On Wed, 15.12.10 08:44, John Reiser (jreiser@bitwagon.com) wrote:
I don't think there's a particularly good reason to use that filesystem for other uses. Just mount another tmpfs elsewhere.
mount() requires CAP_SYS_ADMIN and therefore an application cannot rely on performing mounts. A major point of this thread is that an application wants to rely on using a file system that is present on all boxes, can be accessed without special permissions or capabilities, and offers very fast performance for small numbers of small-to-medium-sized files. /dev/shm was the best choice until systemd in Fedora 15 rawhide mounted /dev/shm with MS_NOEXEC. Even the preview edition of Ubuntu 11.04 omits the MS_NOEXEC.
The appropriate place for this is /tmp. /dev/shm always has been an implementation detail of shm_open(), and accessing it directly makes only sense for admins and low-level system tools that are used to manage shared memory areas. But it is not a generic place to dump arbitrary stuff.
The FHS does not offer file systems for all thinkable uses.
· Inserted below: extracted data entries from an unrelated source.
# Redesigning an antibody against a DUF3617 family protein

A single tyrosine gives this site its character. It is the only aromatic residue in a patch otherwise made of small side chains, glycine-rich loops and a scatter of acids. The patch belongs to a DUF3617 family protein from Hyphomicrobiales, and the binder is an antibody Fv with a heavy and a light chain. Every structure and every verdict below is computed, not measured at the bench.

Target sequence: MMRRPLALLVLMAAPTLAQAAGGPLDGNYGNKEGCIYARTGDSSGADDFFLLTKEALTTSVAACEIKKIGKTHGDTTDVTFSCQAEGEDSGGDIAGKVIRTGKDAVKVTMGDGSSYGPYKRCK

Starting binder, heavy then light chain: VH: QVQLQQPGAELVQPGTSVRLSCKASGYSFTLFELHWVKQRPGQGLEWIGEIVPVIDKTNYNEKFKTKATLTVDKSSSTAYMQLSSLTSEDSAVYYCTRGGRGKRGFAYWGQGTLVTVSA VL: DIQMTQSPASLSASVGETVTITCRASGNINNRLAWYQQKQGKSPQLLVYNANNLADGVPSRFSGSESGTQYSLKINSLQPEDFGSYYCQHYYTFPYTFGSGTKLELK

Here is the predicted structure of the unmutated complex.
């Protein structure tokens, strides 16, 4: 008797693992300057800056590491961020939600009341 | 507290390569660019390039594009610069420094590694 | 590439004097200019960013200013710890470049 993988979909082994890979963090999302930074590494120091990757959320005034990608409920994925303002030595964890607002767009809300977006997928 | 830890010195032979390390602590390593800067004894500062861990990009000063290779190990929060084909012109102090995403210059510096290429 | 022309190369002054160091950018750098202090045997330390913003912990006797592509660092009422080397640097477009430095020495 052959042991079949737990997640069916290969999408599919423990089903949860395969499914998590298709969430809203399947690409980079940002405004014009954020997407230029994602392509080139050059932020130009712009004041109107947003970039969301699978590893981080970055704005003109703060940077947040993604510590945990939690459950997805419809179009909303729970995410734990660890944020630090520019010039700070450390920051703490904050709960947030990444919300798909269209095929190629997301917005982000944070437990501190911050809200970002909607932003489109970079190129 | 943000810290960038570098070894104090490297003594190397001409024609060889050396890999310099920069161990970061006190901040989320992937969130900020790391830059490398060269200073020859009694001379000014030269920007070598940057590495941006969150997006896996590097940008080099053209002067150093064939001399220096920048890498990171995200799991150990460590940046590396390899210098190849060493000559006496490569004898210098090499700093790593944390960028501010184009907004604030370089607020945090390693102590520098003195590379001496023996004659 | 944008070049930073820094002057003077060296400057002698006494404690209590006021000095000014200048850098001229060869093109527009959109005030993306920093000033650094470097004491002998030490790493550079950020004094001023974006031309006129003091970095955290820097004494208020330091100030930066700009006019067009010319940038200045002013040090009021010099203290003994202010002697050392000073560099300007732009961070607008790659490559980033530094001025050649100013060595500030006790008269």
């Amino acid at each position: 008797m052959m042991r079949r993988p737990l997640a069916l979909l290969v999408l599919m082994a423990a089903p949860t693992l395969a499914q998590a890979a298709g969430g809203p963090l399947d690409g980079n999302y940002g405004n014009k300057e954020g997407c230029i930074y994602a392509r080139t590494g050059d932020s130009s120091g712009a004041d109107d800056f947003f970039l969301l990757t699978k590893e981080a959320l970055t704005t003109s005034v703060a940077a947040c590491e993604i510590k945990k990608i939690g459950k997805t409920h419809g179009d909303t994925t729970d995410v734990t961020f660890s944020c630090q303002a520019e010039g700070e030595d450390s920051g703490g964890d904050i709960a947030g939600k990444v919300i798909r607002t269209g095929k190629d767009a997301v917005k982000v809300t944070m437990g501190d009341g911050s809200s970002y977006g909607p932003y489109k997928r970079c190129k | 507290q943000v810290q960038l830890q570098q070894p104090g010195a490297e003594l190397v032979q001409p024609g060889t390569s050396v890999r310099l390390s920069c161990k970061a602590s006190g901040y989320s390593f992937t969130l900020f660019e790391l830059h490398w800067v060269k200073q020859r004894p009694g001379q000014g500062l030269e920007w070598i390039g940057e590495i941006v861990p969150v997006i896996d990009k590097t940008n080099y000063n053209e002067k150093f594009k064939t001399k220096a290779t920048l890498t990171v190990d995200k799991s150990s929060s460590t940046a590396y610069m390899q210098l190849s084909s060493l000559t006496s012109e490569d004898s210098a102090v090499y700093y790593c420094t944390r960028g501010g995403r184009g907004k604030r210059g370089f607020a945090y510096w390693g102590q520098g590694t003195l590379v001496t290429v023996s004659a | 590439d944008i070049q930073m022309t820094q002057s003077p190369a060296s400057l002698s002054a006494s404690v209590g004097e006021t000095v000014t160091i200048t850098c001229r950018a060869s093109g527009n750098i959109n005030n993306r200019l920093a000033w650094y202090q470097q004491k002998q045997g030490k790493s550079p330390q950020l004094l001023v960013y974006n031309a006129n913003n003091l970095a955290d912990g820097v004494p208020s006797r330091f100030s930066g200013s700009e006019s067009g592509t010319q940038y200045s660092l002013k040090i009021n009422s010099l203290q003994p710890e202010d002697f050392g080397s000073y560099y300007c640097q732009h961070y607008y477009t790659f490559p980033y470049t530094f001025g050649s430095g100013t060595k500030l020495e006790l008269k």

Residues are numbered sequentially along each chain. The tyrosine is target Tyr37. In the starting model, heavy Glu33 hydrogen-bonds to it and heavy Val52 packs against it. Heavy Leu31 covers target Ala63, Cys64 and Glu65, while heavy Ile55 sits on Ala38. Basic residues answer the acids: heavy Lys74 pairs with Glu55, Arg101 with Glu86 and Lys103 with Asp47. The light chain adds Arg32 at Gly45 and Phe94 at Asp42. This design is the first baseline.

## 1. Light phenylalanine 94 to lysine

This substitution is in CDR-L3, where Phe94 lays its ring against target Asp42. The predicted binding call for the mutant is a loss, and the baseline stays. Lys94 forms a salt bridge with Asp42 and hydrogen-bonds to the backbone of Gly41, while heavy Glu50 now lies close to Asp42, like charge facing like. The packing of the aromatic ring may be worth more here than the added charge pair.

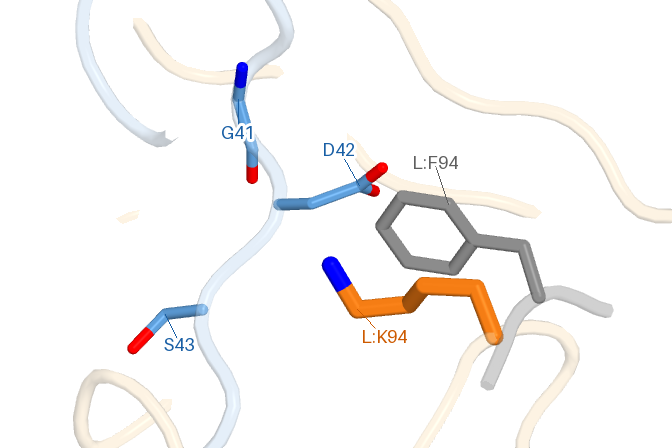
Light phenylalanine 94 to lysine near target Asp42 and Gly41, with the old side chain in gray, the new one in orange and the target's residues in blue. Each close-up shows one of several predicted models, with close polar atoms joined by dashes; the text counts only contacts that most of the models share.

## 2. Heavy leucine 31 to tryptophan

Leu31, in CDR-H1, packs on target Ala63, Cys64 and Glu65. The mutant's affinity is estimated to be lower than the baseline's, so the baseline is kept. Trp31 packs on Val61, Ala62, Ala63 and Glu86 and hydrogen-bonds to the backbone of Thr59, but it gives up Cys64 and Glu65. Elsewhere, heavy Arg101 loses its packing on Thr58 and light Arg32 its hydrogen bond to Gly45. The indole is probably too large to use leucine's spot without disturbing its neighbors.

However, most distributions have subsequently updated its semantics, and depending on your application you might find a more suitable place to place your files. For example, /var/run sounds like it is something you might want to use (if your code is privileged at least), and on more recent distros (including F15) it is actually a tmpfs. Its purpose is that it is used for small files, sockets, fifos that are used for communication between processes and life-cycle management. Newer versions of the XDG basedir spec also specify $XDG_RUNTIME_DIR which offers similar semantics for unprivileged code and whose lifetime is strictly bound to the user being logged in. This is first properly implemented in systemd, and hence will be available properly in F15, too. It too is tmpfs (since it is actually located beneath /var/run).
So, in summary: there are places which might be more appropriate for your small files, but /dev/shm is not a good place for it, and never has been.